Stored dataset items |
%%
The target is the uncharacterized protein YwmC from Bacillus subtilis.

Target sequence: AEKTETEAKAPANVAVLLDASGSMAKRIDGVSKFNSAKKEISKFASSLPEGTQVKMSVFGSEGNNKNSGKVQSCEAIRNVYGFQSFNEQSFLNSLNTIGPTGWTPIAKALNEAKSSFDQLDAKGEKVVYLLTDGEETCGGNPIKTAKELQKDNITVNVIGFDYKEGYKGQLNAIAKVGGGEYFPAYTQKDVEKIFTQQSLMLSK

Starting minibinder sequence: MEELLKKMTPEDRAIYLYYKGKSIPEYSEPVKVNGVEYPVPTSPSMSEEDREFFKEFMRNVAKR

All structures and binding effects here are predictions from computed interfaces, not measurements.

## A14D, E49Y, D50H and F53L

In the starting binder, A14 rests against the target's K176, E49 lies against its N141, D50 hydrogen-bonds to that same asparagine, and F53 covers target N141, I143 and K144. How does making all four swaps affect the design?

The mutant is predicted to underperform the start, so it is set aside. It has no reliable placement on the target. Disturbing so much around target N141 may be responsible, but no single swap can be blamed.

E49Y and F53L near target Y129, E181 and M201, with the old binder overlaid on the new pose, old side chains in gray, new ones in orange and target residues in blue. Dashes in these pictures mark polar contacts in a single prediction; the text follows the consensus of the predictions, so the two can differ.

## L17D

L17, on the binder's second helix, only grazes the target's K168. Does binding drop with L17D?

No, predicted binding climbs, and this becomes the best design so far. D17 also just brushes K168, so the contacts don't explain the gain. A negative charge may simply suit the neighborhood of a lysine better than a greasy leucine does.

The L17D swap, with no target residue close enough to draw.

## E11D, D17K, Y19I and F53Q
%%
%%
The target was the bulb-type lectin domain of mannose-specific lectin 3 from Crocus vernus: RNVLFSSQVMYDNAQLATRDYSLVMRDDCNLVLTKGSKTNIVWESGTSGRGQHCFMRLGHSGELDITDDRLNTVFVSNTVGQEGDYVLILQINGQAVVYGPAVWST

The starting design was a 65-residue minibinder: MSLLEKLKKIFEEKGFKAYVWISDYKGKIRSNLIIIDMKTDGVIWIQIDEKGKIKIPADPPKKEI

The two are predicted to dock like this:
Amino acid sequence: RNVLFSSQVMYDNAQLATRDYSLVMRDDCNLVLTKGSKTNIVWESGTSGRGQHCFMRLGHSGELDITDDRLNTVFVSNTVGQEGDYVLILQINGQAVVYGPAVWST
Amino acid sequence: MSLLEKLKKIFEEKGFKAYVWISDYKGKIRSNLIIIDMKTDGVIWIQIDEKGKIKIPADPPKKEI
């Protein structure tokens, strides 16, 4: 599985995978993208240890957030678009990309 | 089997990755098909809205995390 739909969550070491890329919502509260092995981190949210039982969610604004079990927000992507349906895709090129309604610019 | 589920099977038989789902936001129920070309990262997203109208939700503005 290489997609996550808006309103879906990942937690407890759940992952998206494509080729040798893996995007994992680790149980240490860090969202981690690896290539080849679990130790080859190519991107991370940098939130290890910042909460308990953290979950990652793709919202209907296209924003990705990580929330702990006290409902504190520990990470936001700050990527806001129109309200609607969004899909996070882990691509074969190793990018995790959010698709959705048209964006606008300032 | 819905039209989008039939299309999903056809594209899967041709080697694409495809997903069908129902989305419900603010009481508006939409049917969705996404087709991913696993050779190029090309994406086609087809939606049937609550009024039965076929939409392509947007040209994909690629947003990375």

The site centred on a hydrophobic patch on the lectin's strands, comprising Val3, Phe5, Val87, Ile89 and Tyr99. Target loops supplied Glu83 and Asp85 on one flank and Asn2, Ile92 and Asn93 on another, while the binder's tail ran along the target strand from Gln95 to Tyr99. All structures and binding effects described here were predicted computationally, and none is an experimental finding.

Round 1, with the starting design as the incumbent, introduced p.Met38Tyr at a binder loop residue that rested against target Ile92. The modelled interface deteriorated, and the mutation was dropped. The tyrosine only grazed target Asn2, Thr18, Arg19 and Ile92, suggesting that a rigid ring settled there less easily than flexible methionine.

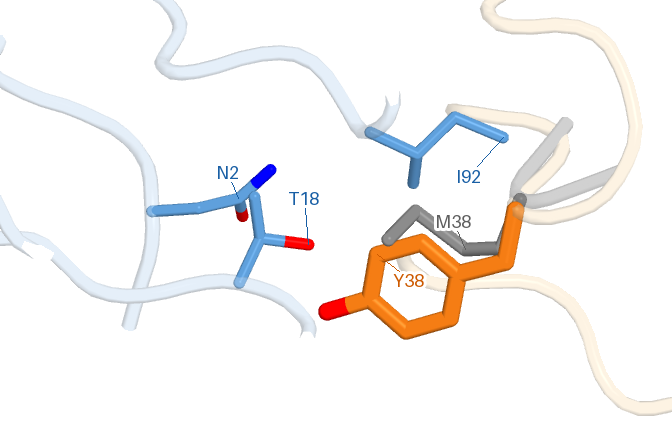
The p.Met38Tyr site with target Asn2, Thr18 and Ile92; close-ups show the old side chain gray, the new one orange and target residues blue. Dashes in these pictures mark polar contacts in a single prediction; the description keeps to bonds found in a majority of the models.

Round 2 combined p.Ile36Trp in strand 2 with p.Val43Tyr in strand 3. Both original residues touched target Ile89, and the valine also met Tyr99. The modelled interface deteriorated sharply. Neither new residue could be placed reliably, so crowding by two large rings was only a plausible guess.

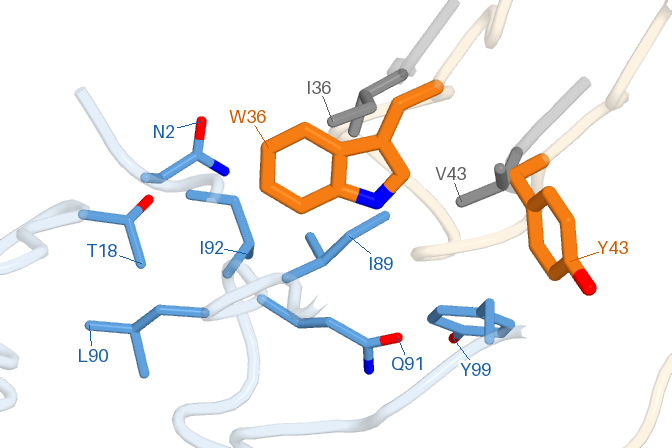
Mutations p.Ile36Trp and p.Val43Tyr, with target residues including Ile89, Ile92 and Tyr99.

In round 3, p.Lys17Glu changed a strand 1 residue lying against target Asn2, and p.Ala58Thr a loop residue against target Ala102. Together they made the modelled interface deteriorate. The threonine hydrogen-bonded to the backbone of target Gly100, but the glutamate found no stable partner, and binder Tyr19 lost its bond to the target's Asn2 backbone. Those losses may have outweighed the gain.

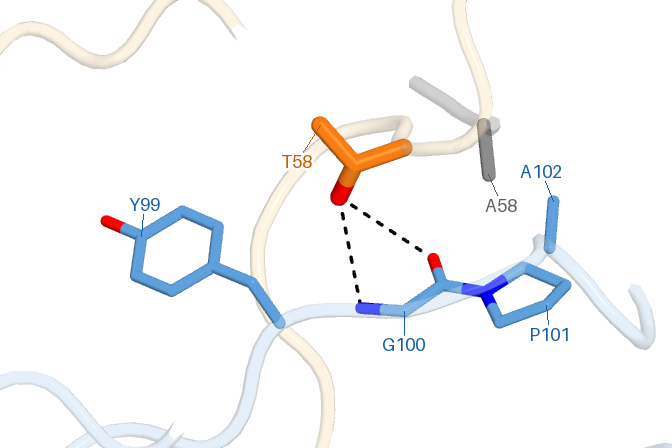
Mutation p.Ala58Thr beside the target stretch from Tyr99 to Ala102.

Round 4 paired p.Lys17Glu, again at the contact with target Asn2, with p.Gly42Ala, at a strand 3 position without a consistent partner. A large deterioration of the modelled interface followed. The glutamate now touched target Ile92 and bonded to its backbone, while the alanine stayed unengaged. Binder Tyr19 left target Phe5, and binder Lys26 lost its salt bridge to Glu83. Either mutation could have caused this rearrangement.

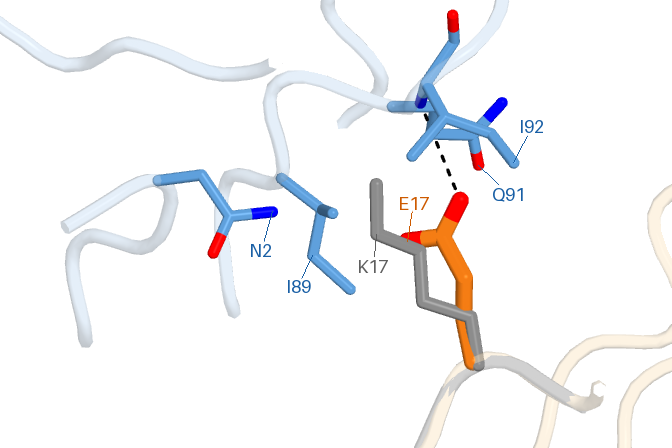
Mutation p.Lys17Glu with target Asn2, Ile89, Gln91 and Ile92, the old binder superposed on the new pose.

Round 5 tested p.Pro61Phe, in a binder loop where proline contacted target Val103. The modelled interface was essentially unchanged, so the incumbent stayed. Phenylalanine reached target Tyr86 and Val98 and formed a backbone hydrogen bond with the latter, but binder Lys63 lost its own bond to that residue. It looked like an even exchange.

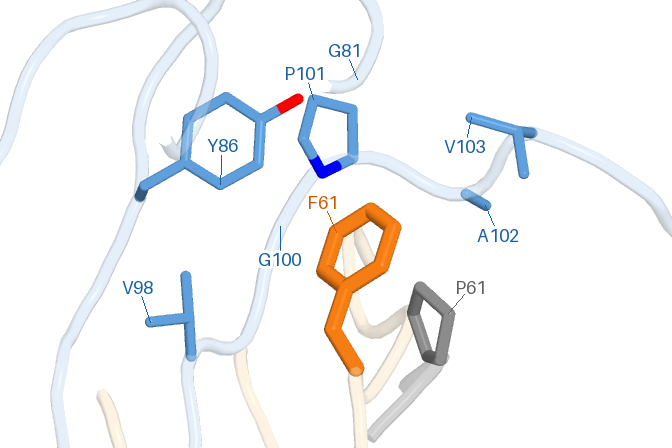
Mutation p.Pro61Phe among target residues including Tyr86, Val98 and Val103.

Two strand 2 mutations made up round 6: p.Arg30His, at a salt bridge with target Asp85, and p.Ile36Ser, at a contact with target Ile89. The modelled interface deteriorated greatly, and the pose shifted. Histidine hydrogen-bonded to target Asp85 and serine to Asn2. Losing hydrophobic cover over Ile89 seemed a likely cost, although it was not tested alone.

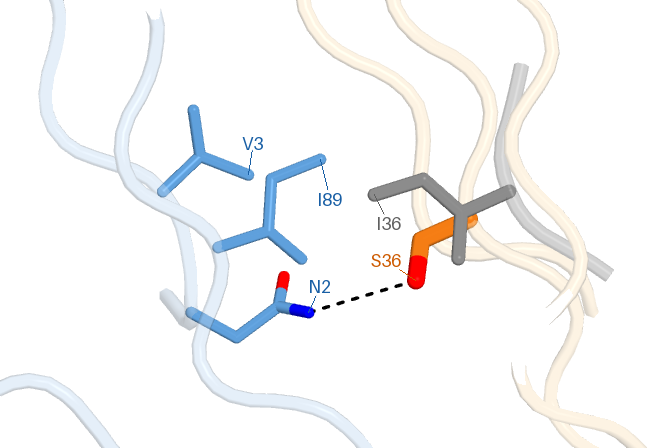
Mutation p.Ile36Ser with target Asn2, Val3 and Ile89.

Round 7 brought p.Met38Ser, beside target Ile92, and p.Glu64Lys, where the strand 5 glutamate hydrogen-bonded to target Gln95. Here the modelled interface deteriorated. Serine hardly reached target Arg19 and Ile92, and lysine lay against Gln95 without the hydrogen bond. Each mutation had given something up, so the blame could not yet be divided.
%%
WHAT THE TASK REQUIRES | Produce only the lines from the line containing "The target is" through the line containing "In the starting", inclusive of both, exactly as they stand in the entries above.

OUTPUT OF THE TASK |
The target is the uncharacterized protein YwmC from Bacillus subtilis.

Target sequence: AEKTETEAKAPANVAVLLDASGSMAKRIDGVSKFNSAKKEISKFASSLPEGTQVKMSVFGSEGNNKNSGKVQSCEAIRNVYGFQSFNEQSFLNSLNTIGPTGWTPIAKALNEAKSSFDQLDAKGEKVVYLLTDGEETCGGNPIKTAKELQKDNITVNVIGFDYKEGYKGQLNAIAKVGGGEYFPAYTQKDVEKIFTQQSLMLSK

Starting minibinder sequence: MEELLKKMTPEDRAIYLYYKGKSIPEYSEPVKVNGVEYPVPTSPSMSEEDREFFKEFMRNVAKR

All structures and binding effects here are predictions from computed interfaces, not measurements.

## A14D, E49Y, D50H and F53L

In the starting binder, A14 rests against the target's K176, E49 lies against its N141, D50 hydrogen-bonds to that same asparagine, and F53 covers target N141, I143 and K144. How does making all four swaps affect the design?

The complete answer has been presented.